Chances are that any medium format film camera you decide to purchase may not have a built-in light meter, although some cameras offer that feature as an optional meter prism or maybe built-in. Cameras like the Yashica 124 and Yashica 124G, for example, feature a coupled match-needle exposure meter. Both models use the now-discontinued 1.3v mercury cells but substitutes and adapters are available at affordable prices.

That’s why when shooting photographs with a medium format film camera you may need to use a hand-held light meter that some people, like my friend Cliff Lawson, prefer. It adds the extra step of transferring those settings to the camera that ds to the whole aspect of pace. And before tripping the shutter you should be able to hold the camera steady—there’s no IBIS here. Some medium format cameras while only moderately heavy can be a challenge to physically hold because of their physical shape and less-than-ergonomic designs which may be why so many of them are seen tripod-mounted.
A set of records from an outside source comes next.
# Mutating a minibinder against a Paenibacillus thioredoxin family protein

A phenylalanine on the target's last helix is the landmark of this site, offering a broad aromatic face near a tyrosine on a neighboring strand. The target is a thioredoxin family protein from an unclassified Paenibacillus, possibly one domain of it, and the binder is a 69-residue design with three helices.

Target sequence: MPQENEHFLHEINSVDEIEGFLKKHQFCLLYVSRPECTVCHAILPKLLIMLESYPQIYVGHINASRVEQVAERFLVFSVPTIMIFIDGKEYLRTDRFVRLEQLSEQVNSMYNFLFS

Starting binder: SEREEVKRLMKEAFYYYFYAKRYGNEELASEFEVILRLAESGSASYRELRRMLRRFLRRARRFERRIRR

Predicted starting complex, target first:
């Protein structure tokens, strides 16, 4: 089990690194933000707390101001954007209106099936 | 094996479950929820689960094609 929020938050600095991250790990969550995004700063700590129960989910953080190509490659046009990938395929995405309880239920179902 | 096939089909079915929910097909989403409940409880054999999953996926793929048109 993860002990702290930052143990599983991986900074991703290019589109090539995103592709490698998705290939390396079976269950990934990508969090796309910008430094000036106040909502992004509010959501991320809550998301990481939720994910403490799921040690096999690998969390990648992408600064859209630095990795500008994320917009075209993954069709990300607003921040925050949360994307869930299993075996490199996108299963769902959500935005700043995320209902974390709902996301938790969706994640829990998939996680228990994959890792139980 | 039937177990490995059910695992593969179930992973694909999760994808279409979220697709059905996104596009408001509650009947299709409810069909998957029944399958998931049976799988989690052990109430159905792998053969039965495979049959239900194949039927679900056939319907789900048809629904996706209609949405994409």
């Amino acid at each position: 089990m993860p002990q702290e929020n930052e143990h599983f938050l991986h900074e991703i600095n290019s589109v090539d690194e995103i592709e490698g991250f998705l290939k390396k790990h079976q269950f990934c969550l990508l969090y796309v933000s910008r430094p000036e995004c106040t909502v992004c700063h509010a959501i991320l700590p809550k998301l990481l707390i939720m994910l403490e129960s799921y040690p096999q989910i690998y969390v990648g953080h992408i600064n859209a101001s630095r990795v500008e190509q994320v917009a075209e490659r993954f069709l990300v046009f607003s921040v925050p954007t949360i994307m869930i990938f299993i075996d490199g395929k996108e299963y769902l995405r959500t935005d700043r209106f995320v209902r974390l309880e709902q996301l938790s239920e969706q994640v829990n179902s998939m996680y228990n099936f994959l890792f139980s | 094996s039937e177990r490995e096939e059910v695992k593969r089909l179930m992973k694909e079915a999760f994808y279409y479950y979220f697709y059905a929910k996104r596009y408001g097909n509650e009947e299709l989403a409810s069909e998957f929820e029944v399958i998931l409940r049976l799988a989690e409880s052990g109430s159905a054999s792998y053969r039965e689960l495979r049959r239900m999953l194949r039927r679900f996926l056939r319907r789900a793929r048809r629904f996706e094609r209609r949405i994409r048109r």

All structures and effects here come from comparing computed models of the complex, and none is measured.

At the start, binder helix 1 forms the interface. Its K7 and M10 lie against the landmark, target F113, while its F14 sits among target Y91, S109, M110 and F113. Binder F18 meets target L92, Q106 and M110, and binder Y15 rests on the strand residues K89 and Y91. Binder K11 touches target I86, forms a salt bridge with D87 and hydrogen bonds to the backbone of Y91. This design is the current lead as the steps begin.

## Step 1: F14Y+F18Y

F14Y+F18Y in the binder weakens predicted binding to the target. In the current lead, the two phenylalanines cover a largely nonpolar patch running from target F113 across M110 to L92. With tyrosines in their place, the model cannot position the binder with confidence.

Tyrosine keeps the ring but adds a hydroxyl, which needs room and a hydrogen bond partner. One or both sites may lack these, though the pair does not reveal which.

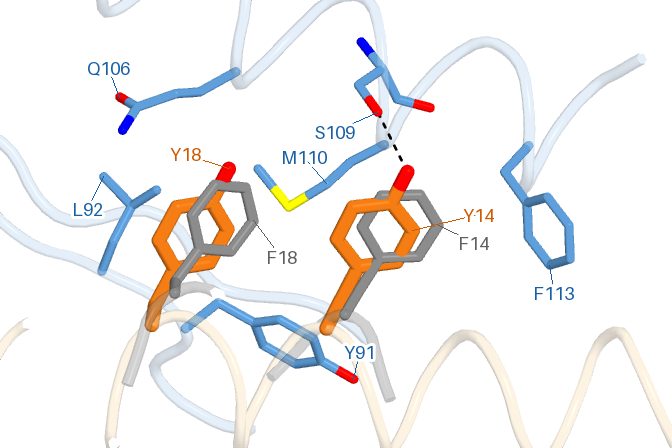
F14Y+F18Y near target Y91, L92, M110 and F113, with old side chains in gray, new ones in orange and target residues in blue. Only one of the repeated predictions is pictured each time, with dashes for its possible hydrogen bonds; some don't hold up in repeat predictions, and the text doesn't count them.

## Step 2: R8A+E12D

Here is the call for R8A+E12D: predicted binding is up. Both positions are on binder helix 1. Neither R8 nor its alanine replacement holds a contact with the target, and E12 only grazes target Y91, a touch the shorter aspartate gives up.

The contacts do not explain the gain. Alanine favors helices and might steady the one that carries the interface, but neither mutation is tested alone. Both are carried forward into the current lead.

For the photographer the payoff is the big negative and its crystal clear images.

But medium format is not without other drawbacks, the major one being cost. And I’m not just talking about the cost of film, processing and maybe scanning. Even inexpensive cameras like my Seagull TLR* in nice condition are selling for $200 or more on eBay  and I rarely see a gold trimmed anniversary, like mine, for sale. I recently saw a broken Hasselblad 500CM that was useful only for parts selling on eBay for almost a thousand bucks. Even those aforementioned Yashica TLRs are expensive. And don’t even get me started on Mamiya 645’s that used to be the bargain leader for a good medium format camera. No bargains; no more.

How I made this portrait: I shot this portrait of Kirsten in the home studio (an unfinished basement) of my former home with a Pentax 6×7 and 75mm f/4.5 SMC lens. Exposure with the Flashpoint monolights that were used was 1/60 sec at f/11 and ISO 100 but I clearly needed to shoot it at the 6×7’s correct sync speed of 1/30 sec. I didn’t discover this fact until the film was processed, something that would never happen with digital capture. (Which is also why I cropped the 6×7 portrait above into a 6×6 format.) Nevertheless, the large negative and fine grain of Kodak’s Ektar 100 roll film allowed more than acceptable images and prints to be made.

To be continued…

*Which brings me back to my gold trimmed anniversary Seagull TLR: I recently dusted off the camera in anticipation of receiving the first package from UsedPhotoPro’s Film Fix subscription program, where I chose one roll of 35mm and one roll of 120 film. But most of the camera’s controls acted like they were stuck in molasses instead of lubricant. I loaded a roll of 120 film and not-so-gently coaxed the controls into action but the focus knob was stubborn and only moved with great effort. Trying to find someone to repair an old Seagull TLR is not that easy but I contacted PDR Camera Repair in Escondido, California about a CLA for the camera and they gave me an  estimate. I shipped the camera to them and was told to expect an official estimate today. UPDATE: I got it a few days later but they emailed and told me when I would hear from them and they followed up with an estimate of $250 to fix it but it would take a month. Look for an new post with details and maybe a test of Frankenstein film at that time.